Work request - Below are the records. State how many of their lines contain "winner", with nothing else.

(Items from a dataset)

--- START ---

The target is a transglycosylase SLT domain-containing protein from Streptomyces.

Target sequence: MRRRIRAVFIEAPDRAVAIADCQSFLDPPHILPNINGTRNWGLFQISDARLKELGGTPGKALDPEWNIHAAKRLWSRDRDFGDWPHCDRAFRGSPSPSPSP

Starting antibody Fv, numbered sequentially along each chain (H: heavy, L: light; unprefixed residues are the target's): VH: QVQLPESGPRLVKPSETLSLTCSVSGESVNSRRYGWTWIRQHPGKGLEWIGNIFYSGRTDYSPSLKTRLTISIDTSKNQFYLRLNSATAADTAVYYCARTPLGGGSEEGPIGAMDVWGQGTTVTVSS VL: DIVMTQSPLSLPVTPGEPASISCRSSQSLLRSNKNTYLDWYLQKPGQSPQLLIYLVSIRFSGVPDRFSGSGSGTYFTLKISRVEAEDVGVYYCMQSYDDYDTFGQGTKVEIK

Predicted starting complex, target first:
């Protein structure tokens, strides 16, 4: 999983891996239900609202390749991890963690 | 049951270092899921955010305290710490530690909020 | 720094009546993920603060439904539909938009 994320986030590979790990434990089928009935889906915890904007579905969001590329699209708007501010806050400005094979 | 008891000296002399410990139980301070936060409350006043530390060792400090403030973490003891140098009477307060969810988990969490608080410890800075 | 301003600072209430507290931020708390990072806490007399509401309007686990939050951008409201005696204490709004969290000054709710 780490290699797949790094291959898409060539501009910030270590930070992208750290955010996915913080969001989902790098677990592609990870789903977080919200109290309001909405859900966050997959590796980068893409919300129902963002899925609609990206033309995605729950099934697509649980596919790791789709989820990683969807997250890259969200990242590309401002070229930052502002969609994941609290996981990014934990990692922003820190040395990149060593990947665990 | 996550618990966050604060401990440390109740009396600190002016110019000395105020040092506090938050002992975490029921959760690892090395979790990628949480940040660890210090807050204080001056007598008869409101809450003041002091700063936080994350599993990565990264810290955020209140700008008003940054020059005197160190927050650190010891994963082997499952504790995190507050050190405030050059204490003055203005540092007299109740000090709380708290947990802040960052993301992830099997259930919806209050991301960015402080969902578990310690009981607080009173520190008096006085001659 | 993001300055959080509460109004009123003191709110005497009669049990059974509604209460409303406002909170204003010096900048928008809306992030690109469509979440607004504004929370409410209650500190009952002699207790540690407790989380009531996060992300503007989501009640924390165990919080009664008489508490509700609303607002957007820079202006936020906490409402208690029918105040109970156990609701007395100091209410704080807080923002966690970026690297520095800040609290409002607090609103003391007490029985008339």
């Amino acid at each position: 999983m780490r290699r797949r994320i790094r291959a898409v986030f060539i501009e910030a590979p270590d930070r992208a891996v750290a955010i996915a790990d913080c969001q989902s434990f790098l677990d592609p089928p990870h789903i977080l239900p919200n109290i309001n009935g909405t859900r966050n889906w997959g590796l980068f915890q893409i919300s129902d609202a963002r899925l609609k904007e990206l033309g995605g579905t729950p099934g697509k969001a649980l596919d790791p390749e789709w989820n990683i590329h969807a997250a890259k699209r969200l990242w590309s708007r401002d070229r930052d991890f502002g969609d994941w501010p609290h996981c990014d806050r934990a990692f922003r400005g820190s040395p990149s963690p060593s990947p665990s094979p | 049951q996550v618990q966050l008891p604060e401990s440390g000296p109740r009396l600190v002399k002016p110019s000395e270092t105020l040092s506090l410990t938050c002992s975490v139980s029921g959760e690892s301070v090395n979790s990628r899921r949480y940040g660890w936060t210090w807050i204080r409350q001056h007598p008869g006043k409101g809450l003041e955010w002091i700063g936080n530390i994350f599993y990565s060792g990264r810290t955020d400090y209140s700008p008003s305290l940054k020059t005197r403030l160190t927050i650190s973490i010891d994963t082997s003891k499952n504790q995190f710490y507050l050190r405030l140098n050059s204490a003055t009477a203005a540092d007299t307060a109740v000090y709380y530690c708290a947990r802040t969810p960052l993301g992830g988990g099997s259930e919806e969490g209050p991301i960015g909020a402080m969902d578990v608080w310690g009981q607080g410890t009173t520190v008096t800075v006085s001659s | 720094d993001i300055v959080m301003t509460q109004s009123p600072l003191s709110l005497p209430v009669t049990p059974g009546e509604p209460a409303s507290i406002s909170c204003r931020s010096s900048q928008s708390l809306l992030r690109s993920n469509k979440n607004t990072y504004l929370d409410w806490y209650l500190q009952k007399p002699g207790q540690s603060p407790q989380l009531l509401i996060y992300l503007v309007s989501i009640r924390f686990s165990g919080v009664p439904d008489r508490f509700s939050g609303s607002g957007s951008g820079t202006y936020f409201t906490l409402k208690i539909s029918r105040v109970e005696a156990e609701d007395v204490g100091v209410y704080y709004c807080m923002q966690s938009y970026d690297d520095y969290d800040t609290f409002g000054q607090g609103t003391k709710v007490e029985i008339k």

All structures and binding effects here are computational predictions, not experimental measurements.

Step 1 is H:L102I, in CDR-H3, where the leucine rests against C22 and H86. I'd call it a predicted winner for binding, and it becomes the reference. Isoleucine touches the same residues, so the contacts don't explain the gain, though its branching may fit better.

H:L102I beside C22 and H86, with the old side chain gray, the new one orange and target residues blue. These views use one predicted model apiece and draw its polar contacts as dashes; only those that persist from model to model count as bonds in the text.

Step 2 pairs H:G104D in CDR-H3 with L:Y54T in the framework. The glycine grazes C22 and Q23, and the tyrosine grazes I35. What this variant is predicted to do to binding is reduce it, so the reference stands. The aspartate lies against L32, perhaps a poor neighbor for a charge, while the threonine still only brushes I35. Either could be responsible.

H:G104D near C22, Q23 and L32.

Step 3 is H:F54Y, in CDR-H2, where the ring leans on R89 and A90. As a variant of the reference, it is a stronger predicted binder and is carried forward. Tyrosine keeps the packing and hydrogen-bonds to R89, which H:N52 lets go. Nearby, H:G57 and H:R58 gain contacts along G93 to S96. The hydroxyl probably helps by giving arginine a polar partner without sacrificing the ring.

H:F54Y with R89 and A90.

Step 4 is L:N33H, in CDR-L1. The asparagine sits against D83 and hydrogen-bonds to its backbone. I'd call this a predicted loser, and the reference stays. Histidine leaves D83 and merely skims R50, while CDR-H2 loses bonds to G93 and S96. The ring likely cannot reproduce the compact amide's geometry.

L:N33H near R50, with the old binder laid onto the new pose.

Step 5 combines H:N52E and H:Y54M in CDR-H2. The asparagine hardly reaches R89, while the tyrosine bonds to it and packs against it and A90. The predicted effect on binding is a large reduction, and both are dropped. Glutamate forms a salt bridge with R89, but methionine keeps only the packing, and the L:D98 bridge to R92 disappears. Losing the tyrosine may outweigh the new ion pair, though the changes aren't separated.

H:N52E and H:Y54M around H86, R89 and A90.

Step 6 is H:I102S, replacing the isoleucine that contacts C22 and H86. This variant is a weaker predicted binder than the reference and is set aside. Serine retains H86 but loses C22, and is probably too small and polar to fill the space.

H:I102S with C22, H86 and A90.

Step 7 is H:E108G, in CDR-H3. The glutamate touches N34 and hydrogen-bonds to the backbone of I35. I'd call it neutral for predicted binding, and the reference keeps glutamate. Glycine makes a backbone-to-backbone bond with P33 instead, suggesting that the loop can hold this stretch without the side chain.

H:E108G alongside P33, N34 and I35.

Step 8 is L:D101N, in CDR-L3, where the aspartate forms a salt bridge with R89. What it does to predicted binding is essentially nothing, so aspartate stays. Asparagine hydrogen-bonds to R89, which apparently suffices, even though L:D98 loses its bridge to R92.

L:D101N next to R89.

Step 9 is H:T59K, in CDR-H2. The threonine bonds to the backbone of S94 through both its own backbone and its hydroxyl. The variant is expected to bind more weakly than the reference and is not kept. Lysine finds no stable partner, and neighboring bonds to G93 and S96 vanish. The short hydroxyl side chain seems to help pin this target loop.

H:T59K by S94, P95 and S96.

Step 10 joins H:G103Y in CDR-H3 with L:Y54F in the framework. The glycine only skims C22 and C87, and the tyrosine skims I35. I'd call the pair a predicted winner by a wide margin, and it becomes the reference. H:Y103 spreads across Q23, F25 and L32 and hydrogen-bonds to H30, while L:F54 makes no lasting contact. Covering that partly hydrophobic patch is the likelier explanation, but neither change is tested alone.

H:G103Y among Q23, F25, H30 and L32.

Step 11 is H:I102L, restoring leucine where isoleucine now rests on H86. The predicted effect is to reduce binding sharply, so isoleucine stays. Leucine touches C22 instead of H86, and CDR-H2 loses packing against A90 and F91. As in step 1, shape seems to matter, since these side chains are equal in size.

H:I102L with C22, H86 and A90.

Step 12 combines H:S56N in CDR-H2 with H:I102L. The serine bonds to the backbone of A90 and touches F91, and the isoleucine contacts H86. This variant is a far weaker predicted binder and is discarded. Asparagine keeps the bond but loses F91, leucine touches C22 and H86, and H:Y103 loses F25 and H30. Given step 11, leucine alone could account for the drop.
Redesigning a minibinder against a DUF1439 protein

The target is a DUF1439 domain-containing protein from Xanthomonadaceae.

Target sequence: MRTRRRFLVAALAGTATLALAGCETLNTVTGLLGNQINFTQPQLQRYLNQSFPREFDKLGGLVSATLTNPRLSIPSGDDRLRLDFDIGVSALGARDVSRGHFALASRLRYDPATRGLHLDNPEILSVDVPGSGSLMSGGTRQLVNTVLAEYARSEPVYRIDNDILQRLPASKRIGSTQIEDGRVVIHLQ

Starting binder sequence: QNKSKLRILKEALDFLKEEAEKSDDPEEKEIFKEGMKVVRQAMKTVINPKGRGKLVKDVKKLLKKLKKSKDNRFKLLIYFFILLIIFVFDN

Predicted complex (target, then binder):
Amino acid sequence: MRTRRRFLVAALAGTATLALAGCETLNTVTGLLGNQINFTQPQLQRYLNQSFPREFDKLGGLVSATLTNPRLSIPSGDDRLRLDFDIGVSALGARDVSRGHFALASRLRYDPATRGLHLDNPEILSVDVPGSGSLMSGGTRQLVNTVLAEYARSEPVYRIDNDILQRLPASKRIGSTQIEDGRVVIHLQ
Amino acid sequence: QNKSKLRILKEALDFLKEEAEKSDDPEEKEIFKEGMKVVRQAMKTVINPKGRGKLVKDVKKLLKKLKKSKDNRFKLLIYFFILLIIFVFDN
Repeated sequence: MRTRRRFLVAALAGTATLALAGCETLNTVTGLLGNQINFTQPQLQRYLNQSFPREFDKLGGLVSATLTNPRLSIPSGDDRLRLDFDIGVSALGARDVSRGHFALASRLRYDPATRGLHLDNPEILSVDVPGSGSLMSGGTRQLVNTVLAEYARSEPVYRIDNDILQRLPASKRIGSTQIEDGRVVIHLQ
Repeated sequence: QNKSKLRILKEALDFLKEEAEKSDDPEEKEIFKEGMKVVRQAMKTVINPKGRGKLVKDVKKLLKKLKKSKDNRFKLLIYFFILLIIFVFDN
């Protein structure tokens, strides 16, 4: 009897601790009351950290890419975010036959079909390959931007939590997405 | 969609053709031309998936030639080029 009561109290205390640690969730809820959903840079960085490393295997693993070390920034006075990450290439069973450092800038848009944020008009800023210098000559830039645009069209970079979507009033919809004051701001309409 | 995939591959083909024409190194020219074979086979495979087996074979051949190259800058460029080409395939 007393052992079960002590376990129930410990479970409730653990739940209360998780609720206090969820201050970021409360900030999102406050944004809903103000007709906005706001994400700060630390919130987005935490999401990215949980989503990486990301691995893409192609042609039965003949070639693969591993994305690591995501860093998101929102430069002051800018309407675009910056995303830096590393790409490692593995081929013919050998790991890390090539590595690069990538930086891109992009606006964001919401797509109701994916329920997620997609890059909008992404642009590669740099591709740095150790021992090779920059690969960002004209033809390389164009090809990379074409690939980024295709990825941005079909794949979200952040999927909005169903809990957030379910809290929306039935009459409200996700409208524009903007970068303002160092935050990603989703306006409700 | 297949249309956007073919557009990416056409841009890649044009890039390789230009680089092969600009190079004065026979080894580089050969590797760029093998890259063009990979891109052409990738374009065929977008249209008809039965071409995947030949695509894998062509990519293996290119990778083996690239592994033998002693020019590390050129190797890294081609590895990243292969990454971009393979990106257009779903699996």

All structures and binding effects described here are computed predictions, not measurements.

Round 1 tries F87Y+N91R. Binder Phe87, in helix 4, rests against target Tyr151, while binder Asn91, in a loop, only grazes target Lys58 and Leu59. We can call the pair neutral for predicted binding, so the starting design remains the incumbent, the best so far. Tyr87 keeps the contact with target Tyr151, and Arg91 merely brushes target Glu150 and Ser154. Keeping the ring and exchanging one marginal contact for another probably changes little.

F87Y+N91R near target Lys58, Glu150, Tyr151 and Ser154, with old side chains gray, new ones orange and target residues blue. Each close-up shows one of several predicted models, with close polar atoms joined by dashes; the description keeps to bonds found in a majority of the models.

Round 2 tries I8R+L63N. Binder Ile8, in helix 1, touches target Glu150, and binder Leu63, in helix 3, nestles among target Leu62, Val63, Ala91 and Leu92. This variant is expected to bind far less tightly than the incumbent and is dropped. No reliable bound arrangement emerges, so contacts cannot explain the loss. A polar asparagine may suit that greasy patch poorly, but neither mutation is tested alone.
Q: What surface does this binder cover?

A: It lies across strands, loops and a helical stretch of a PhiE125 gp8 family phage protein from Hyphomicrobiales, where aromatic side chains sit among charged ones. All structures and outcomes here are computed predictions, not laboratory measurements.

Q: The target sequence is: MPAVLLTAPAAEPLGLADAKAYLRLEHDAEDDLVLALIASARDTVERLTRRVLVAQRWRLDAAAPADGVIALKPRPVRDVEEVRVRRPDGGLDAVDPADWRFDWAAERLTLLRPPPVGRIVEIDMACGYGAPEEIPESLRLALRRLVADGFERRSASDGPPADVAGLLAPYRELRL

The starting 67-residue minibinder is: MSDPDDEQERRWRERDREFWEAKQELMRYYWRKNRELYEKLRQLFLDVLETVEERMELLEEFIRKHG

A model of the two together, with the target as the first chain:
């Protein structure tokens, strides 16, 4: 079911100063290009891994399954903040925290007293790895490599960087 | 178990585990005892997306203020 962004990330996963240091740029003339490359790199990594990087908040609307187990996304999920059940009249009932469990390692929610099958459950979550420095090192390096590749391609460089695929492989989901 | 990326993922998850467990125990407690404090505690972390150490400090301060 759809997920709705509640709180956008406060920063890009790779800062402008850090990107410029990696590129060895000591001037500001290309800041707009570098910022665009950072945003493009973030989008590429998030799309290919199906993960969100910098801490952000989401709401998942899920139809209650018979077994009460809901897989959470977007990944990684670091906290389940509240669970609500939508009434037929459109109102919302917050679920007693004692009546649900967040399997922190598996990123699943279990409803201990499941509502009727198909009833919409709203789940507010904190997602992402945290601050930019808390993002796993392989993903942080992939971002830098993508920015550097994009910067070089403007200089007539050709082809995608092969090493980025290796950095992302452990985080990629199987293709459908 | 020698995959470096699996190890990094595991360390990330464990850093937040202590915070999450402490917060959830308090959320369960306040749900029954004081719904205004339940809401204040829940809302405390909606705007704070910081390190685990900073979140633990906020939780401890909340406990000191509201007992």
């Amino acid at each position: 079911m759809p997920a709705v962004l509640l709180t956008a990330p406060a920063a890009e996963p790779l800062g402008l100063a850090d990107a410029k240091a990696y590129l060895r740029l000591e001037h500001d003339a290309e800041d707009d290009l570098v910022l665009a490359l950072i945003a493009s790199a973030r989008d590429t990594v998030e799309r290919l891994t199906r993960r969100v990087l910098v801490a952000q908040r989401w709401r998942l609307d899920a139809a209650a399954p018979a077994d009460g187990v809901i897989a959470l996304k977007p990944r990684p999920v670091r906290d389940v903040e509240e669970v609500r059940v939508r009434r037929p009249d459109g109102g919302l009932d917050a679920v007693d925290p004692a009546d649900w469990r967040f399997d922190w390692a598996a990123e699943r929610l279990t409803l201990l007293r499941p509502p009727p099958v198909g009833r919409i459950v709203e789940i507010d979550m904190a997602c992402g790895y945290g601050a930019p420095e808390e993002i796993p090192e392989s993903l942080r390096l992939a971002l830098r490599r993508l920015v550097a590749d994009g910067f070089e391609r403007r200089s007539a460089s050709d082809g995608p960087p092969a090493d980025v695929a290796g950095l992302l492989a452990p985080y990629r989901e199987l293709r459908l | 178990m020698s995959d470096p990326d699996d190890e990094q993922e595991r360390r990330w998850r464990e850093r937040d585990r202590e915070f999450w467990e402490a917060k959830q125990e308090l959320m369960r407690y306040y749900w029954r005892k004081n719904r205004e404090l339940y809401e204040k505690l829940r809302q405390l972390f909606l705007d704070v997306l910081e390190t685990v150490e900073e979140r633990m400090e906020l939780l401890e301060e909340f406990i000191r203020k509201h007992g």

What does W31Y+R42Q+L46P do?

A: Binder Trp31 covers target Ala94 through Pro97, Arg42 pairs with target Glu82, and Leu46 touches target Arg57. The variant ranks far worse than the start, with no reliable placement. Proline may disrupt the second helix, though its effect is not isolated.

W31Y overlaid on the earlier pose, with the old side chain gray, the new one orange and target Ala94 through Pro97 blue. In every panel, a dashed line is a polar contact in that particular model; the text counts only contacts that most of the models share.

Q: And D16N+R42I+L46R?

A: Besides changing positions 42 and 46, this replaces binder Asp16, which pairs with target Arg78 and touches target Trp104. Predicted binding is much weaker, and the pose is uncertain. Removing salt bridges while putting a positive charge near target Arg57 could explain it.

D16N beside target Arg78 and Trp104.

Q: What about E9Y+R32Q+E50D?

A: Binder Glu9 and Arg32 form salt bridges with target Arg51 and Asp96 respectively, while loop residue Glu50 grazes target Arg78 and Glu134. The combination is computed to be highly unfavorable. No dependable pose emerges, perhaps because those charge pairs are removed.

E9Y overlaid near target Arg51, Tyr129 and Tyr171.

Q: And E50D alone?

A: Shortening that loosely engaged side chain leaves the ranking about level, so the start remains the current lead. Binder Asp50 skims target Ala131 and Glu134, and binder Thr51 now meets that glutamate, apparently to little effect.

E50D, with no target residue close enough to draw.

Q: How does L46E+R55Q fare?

--- END ---

Exercise solution - 2